[Dataset extract — start]
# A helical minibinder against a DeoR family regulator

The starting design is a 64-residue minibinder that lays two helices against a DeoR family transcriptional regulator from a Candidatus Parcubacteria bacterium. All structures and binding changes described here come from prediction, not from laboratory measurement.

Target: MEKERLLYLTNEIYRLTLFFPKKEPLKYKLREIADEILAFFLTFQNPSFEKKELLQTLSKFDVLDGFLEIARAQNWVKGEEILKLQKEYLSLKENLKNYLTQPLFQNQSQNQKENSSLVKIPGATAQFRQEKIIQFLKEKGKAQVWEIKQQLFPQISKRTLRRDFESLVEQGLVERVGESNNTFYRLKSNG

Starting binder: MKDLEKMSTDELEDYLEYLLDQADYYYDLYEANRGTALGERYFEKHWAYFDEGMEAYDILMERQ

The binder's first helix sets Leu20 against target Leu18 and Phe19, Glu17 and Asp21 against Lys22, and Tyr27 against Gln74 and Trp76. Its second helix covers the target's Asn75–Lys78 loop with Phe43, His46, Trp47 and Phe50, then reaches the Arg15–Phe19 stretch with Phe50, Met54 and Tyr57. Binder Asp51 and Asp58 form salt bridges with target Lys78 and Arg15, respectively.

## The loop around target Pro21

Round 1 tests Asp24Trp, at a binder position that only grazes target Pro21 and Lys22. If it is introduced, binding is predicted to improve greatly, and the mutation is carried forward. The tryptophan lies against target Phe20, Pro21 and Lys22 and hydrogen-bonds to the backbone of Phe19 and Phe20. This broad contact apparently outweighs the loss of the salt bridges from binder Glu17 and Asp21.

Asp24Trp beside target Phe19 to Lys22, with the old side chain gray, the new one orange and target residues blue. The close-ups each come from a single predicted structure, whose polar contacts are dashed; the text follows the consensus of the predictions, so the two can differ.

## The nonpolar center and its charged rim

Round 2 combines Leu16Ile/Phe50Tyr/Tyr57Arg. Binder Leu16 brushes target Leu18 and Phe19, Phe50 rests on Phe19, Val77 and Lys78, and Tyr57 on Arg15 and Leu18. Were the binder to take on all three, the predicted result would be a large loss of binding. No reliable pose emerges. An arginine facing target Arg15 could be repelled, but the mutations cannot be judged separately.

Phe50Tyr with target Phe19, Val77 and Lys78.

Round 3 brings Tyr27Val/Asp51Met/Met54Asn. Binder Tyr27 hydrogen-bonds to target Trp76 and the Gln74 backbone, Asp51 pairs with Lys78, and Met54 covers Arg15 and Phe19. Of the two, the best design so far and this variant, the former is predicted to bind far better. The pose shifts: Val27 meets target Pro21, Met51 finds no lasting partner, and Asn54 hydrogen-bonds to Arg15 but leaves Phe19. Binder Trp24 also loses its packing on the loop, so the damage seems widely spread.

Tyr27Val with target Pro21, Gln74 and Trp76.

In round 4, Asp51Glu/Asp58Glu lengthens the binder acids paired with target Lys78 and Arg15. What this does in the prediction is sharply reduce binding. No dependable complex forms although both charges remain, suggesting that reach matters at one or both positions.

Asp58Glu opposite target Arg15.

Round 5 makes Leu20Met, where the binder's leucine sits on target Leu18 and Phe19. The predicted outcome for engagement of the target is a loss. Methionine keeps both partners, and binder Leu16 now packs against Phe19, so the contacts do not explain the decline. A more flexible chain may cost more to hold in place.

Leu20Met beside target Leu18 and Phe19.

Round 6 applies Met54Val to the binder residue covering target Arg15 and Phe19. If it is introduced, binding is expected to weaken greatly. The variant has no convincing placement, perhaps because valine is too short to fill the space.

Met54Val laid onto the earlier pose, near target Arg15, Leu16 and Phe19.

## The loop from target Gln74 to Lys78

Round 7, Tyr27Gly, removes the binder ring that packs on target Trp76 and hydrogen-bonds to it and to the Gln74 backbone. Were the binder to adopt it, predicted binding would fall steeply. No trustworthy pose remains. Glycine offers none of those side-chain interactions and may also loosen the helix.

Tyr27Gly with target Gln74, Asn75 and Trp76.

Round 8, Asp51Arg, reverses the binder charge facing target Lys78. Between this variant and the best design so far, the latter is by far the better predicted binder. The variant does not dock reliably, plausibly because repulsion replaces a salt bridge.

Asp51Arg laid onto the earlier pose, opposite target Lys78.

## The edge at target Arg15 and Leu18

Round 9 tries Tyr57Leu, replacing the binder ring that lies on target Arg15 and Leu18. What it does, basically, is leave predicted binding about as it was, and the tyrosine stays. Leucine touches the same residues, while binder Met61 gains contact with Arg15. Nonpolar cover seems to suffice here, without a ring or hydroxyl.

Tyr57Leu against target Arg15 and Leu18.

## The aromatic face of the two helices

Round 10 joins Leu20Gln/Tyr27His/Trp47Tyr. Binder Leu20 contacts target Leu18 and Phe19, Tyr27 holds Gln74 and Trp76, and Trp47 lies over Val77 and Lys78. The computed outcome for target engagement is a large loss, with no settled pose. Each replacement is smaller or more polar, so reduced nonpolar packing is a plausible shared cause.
[Dataset extract — finish]
[Dataset extract — start]
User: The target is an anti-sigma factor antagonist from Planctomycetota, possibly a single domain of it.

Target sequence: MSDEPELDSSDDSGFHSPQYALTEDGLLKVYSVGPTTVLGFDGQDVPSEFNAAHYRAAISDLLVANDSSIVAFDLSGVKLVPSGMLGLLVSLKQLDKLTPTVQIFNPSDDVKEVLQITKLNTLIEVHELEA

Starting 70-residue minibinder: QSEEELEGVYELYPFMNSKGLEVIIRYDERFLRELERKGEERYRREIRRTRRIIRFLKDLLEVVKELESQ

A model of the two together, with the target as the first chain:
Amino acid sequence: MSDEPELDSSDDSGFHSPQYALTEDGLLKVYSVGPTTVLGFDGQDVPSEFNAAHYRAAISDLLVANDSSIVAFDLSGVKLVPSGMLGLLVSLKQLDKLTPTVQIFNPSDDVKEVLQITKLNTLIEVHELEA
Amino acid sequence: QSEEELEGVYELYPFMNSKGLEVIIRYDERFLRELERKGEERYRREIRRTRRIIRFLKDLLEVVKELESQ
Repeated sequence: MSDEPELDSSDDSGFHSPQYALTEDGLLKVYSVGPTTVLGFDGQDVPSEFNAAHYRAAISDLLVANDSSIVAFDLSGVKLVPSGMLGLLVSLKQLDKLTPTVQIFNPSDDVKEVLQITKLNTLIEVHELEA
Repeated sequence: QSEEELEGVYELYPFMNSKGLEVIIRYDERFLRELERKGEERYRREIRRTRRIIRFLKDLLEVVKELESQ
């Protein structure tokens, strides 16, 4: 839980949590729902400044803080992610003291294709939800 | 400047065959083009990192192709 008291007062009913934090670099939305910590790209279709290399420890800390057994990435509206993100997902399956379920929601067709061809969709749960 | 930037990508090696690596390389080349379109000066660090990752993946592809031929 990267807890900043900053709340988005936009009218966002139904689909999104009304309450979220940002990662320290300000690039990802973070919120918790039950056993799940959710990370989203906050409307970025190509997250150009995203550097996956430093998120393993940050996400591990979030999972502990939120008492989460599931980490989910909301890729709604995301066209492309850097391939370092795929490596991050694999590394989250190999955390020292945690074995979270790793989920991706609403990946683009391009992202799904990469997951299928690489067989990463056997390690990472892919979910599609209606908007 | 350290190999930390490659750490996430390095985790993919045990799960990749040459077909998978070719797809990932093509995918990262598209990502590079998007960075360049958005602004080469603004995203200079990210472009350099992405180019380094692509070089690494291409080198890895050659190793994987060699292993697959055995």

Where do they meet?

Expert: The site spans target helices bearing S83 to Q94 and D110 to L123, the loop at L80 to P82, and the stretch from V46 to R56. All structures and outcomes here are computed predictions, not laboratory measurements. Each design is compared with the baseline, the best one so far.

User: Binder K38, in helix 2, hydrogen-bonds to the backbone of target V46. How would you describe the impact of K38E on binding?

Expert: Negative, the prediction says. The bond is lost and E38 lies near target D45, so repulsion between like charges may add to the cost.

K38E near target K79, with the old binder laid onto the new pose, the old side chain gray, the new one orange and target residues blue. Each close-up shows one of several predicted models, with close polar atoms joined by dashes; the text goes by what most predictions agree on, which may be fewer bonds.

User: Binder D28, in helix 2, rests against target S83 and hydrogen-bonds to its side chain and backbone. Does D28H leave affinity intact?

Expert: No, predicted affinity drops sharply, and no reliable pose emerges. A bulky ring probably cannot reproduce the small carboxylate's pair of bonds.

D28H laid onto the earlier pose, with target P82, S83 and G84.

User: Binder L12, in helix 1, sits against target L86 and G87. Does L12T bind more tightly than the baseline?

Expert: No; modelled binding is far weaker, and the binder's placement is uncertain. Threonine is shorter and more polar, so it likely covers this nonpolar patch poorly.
[Dataset extract — finish]
[Dataset extract — start]
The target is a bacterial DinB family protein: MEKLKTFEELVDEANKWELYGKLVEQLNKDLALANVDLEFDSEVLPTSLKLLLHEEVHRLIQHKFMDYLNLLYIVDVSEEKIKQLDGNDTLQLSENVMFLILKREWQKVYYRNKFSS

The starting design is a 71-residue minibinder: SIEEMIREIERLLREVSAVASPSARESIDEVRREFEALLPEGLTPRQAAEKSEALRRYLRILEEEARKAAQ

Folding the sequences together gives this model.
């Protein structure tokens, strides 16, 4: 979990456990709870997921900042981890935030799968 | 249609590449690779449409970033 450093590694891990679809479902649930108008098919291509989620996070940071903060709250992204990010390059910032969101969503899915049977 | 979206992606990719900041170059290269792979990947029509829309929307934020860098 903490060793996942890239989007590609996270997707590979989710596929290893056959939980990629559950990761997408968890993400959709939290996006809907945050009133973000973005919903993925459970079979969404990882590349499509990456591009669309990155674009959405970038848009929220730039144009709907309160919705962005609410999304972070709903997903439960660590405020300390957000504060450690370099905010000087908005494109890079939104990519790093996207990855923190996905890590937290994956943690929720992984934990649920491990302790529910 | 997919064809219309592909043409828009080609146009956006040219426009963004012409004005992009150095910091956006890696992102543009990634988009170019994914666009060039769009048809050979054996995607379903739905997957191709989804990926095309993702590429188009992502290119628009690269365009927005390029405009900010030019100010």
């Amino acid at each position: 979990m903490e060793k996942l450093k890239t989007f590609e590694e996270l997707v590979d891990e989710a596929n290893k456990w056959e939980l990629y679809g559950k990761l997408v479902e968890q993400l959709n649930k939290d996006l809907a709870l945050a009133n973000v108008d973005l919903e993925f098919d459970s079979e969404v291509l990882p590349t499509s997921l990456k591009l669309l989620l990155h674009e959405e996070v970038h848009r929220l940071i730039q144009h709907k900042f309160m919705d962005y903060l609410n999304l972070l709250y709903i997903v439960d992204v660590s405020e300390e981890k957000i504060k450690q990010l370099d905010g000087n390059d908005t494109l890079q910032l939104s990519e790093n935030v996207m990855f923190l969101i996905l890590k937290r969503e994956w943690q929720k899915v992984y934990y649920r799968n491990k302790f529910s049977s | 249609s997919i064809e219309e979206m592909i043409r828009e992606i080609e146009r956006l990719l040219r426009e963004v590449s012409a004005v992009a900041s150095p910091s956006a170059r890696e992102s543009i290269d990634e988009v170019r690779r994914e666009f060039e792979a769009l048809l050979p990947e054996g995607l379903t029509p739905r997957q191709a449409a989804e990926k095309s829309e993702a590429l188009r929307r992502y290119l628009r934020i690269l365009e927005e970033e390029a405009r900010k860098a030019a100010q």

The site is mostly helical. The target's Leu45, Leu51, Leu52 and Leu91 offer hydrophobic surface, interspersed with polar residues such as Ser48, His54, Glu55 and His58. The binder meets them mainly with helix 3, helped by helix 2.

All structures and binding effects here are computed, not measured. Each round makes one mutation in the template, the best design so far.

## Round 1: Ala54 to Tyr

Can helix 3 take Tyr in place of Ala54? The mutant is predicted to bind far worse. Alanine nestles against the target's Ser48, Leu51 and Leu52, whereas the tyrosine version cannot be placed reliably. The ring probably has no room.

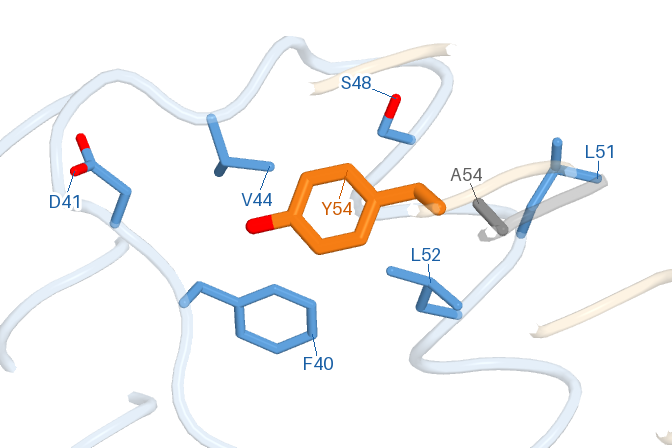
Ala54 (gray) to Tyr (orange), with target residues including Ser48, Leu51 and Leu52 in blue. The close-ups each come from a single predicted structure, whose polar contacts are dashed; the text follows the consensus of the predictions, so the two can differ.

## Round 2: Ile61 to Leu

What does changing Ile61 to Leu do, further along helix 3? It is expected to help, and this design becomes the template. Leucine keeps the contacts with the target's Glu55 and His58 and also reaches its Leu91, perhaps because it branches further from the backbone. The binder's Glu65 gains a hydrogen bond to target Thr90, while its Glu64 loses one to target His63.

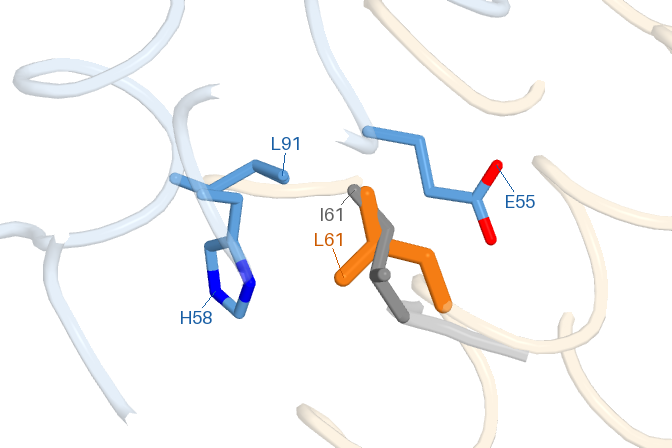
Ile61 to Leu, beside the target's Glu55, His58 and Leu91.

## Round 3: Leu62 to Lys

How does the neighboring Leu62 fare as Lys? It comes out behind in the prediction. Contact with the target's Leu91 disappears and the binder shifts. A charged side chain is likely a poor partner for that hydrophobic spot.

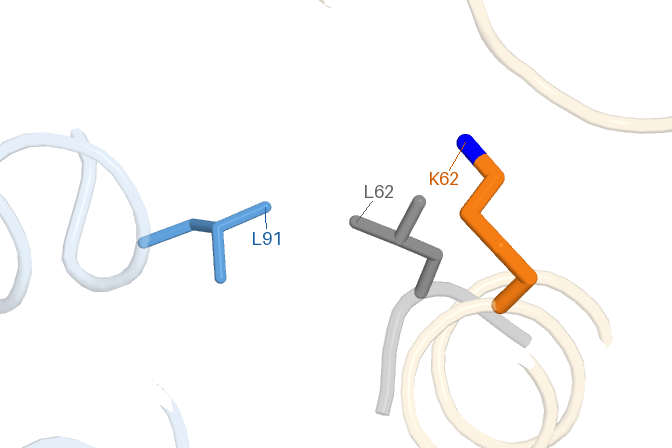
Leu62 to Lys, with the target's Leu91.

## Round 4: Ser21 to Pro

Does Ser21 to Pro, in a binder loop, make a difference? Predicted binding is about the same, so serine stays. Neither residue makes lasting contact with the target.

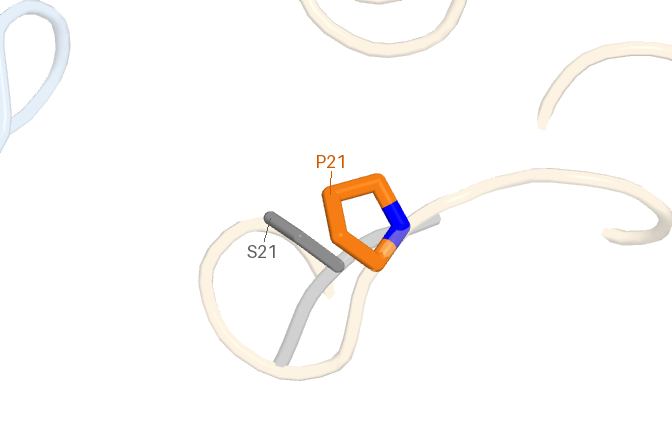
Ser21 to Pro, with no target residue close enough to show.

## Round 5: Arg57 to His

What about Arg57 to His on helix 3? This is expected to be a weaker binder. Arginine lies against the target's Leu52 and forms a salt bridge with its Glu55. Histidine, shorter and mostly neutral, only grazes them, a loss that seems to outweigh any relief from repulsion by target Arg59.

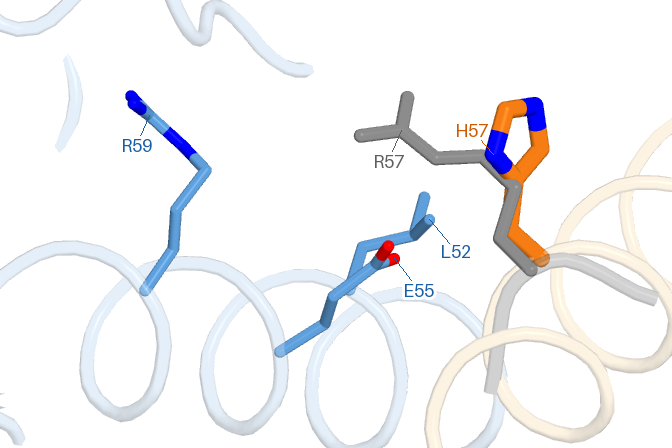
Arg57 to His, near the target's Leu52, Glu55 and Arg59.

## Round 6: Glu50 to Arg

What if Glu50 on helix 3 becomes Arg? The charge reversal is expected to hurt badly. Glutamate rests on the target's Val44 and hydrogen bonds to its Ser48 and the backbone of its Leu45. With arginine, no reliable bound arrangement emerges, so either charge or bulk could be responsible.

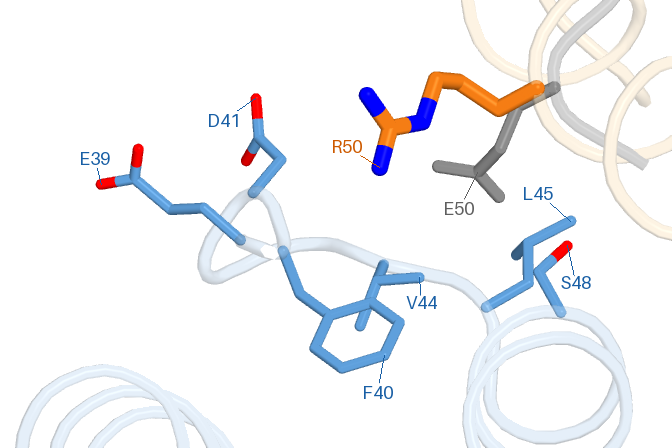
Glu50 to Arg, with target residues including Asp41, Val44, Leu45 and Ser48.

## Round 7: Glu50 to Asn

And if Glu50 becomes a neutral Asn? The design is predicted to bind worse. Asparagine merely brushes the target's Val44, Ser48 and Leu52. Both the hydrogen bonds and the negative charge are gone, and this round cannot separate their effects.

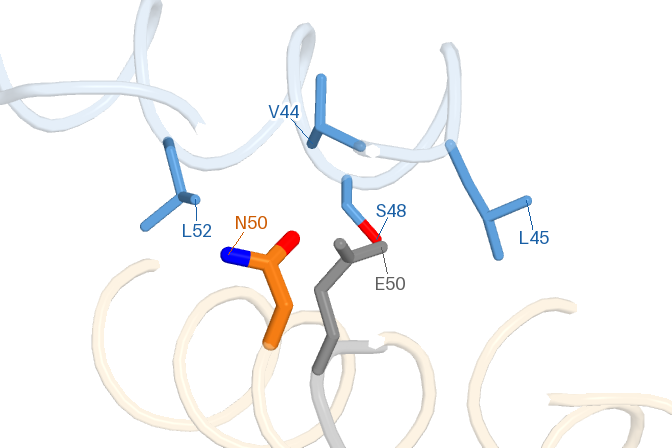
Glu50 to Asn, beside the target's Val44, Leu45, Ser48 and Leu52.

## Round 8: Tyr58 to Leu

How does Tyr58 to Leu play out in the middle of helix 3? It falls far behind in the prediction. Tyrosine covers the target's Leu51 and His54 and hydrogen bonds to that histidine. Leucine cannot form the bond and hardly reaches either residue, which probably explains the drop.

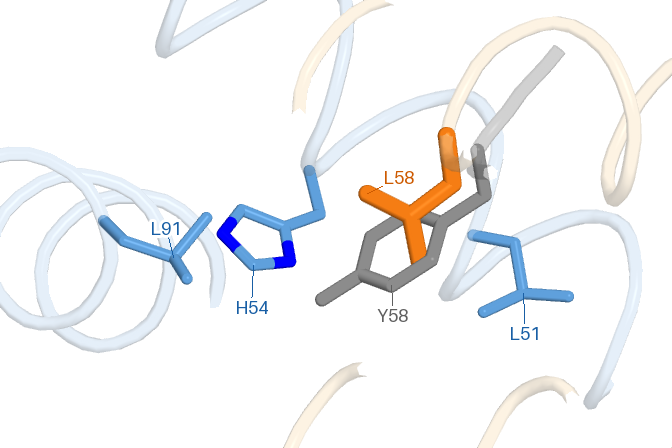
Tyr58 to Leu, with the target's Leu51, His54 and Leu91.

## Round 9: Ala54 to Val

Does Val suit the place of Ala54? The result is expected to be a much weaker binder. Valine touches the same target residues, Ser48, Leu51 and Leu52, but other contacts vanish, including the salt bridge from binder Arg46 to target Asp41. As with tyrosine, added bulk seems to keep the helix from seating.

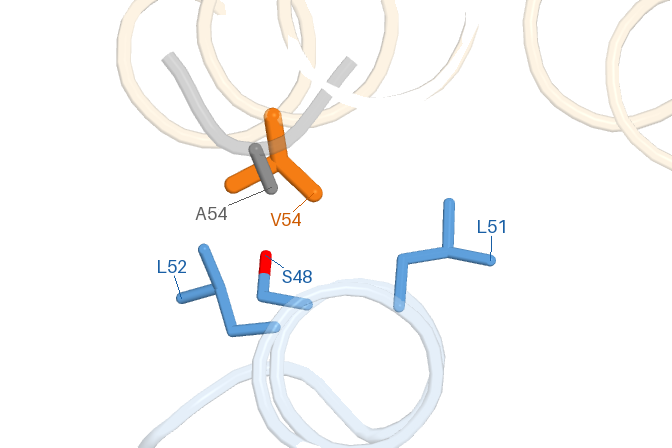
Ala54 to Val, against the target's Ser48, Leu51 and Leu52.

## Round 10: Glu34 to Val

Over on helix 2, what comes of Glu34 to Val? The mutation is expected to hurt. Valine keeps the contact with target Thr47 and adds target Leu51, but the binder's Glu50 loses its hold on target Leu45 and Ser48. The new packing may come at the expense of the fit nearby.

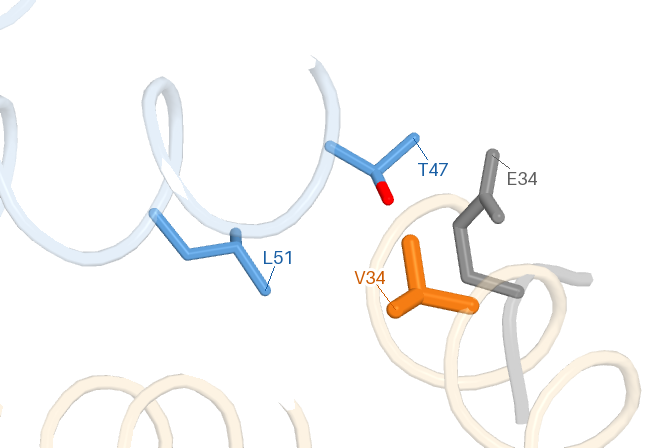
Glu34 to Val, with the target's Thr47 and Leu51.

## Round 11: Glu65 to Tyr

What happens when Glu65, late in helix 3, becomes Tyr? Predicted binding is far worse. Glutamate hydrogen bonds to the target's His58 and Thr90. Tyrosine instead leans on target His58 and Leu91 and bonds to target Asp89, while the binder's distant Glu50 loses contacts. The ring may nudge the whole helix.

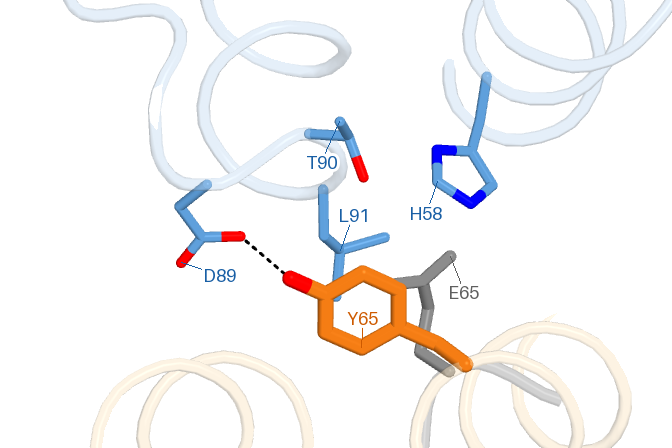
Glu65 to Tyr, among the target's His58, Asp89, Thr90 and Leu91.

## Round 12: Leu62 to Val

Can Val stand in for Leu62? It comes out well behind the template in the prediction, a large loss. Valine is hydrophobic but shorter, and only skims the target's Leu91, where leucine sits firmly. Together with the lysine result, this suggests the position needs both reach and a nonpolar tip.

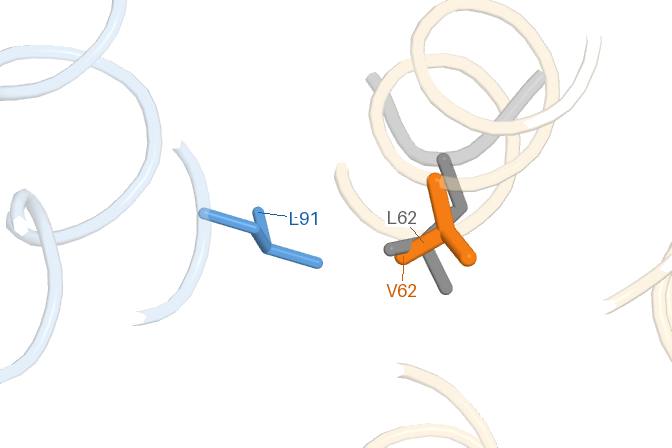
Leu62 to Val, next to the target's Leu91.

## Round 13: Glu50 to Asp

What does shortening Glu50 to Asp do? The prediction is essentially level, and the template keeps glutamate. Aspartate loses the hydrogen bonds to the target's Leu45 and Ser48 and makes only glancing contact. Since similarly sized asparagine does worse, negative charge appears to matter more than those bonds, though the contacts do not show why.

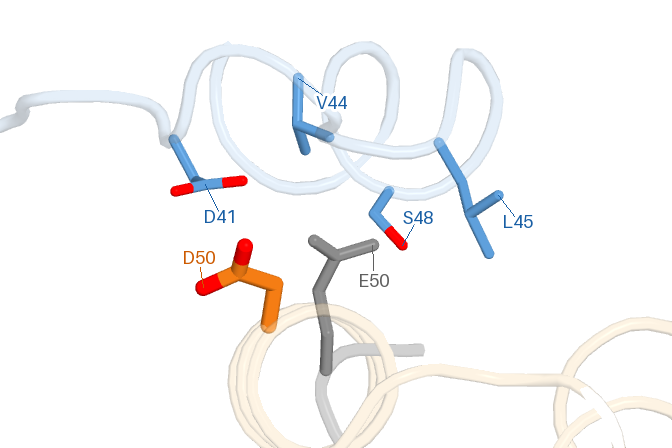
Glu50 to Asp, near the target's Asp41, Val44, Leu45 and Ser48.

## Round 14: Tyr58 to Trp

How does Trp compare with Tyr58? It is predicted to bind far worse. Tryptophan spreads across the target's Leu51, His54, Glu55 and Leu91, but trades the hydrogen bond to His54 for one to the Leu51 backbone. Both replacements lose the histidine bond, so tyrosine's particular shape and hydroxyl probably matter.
[Dataset extract — finish]
Assigned task: When a line contains the string "than", copy it from the records.

Written solution:
User: Binder L12, in helix 1, sits against target L86 and G87. Does L12T bind more tightly than the baseline?
What does shortening Glu50 to Asp do? The prediction is essentially level, and the template keeps glutamate. Aspartate loses the hydrogen bonds to the target's Leu45 and Ser48 and makes only glancing contact. Since similarly sized asparagine does worse, negative charge appears to matter more than those bonds, though the contacts do not show why.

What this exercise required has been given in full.